:: INPUT DATA ::
Start of Block

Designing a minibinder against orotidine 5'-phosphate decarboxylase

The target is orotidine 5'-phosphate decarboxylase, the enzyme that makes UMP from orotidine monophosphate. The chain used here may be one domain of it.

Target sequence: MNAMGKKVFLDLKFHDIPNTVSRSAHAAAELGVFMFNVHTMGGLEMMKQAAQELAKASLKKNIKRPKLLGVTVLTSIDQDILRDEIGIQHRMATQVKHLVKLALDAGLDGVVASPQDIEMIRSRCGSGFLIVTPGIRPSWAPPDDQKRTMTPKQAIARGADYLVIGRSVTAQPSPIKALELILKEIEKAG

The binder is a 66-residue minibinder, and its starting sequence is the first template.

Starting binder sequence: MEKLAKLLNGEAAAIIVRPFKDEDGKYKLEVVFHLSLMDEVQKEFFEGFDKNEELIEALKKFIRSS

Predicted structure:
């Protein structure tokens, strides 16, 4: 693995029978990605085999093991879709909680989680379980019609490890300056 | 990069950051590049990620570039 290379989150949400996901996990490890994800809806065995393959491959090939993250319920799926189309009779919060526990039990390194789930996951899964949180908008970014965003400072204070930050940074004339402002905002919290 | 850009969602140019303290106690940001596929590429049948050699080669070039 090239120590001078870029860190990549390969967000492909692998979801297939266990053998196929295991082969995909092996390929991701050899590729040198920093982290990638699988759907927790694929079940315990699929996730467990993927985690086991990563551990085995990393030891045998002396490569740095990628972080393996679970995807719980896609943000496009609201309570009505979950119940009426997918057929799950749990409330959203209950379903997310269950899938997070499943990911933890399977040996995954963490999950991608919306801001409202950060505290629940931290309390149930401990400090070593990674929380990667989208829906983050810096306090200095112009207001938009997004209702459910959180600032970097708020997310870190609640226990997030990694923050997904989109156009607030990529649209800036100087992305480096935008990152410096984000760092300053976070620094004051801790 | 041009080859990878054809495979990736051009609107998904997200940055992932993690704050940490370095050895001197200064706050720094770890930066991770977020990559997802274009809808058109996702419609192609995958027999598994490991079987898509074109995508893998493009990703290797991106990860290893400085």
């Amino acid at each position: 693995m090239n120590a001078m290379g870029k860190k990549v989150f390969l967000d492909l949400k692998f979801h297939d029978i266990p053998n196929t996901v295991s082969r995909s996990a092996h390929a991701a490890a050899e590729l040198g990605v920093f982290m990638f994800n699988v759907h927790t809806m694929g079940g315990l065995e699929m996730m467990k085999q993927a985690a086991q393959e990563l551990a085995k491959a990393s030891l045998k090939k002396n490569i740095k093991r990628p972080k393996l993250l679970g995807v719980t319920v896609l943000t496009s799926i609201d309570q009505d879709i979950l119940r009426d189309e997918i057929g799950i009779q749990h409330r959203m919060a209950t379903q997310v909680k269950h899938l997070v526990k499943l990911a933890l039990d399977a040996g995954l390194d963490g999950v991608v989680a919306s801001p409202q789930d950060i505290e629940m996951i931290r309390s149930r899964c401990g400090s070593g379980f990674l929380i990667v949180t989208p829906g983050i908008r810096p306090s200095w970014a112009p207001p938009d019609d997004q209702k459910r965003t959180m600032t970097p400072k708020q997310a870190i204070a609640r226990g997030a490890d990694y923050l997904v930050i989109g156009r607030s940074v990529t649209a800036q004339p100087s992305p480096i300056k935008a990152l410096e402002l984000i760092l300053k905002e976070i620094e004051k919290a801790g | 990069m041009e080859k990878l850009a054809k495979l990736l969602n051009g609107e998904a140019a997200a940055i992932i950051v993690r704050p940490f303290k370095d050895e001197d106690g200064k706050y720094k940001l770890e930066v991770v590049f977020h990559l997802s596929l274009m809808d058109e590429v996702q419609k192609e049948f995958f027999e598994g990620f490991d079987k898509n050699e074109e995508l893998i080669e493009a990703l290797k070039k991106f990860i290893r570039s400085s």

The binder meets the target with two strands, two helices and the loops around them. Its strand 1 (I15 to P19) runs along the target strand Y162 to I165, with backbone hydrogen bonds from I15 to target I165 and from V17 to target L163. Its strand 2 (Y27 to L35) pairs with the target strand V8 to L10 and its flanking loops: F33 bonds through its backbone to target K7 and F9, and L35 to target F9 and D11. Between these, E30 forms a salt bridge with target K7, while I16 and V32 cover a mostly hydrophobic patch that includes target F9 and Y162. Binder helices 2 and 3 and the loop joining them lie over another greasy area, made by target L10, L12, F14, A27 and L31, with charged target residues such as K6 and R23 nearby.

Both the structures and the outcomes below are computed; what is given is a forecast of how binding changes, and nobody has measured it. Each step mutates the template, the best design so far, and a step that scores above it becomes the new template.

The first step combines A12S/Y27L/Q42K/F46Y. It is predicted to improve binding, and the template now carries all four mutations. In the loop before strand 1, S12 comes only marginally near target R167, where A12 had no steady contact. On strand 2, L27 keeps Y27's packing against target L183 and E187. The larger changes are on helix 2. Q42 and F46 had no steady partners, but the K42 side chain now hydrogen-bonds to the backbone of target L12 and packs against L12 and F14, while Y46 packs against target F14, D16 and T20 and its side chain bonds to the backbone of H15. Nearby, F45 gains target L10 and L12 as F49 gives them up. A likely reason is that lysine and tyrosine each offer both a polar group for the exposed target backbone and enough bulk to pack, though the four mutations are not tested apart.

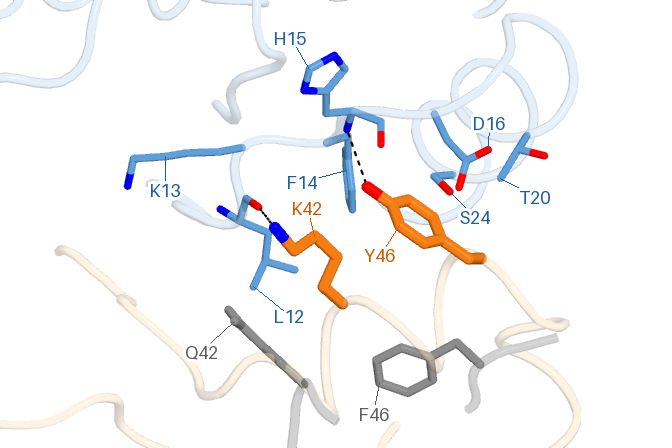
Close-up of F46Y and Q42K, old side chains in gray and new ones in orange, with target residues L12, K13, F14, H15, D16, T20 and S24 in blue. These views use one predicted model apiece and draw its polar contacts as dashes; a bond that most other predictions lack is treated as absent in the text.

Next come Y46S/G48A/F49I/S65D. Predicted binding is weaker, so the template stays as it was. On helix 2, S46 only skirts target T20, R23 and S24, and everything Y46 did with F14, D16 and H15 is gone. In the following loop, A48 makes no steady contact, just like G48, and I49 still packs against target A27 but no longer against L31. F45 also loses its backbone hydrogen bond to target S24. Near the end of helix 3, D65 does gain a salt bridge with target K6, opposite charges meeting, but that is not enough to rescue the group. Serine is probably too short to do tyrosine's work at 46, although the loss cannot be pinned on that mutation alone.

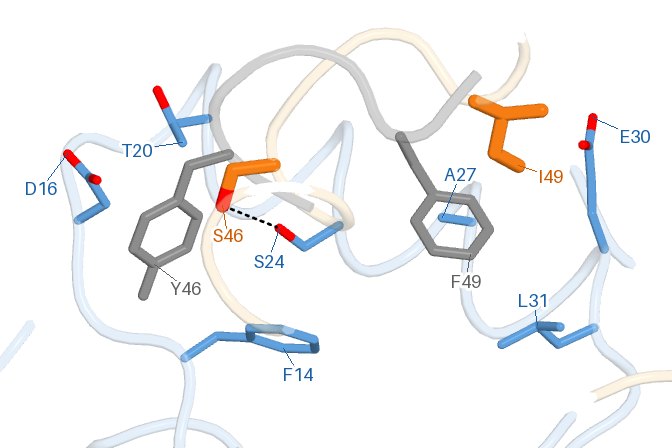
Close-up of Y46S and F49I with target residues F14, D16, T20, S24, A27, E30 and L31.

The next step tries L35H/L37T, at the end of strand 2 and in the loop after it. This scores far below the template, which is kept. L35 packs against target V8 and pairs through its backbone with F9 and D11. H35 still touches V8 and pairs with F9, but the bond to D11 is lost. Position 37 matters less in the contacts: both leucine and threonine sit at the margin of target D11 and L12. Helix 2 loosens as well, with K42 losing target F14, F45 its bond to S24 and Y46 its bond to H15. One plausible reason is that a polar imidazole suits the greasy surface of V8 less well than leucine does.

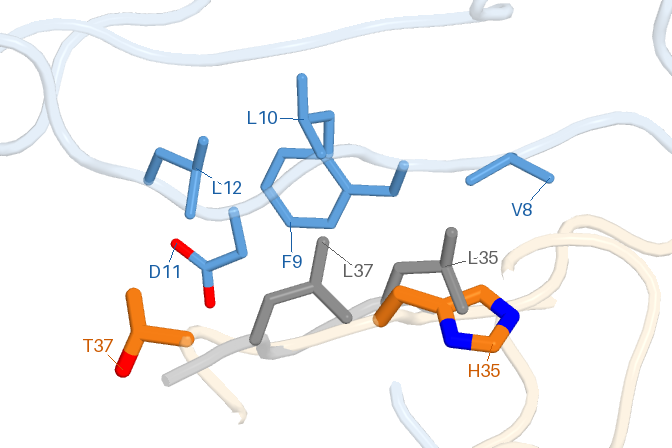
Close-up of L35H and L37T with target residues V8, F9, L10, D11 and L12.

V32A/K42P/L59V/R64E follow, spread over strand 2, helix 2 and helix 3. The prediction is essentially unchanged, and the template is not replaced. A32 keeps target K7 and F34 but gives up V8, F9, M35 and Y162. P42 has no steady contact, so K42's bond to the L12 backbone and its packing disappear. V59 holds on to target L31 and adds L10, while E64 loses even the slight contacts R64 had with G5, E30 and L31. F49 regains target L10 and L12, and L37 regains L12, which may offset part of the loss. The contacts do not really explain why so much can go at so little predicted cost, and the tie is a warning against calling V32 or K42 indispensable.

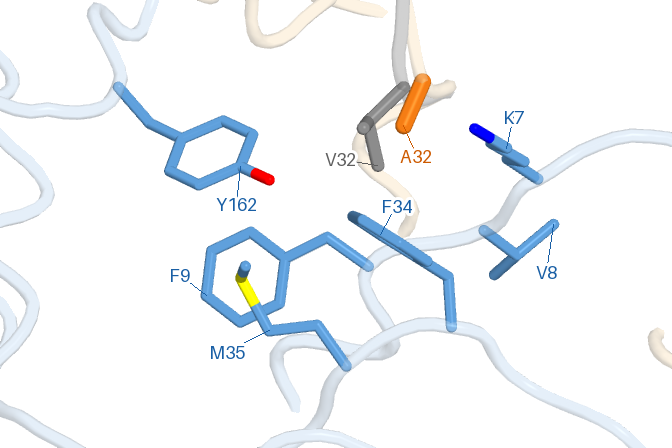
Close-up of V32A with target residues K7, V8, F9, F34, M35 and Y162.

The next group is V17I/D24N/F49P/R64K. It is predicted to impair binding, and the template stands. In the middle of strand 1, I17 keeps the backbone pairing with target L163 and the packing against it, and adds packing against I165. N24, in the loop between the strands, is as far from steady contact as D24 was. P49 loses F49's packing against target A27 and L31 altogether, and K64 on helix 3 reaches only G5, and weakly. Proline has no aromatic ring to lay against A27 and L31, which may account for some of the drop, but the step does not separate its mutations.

End of Block

:: EXERCISE DIRECTIONS ::
Please give the number of lines in the entries above that hold "decarboxylase", with no other words.

:: FINISHED TASK ::
2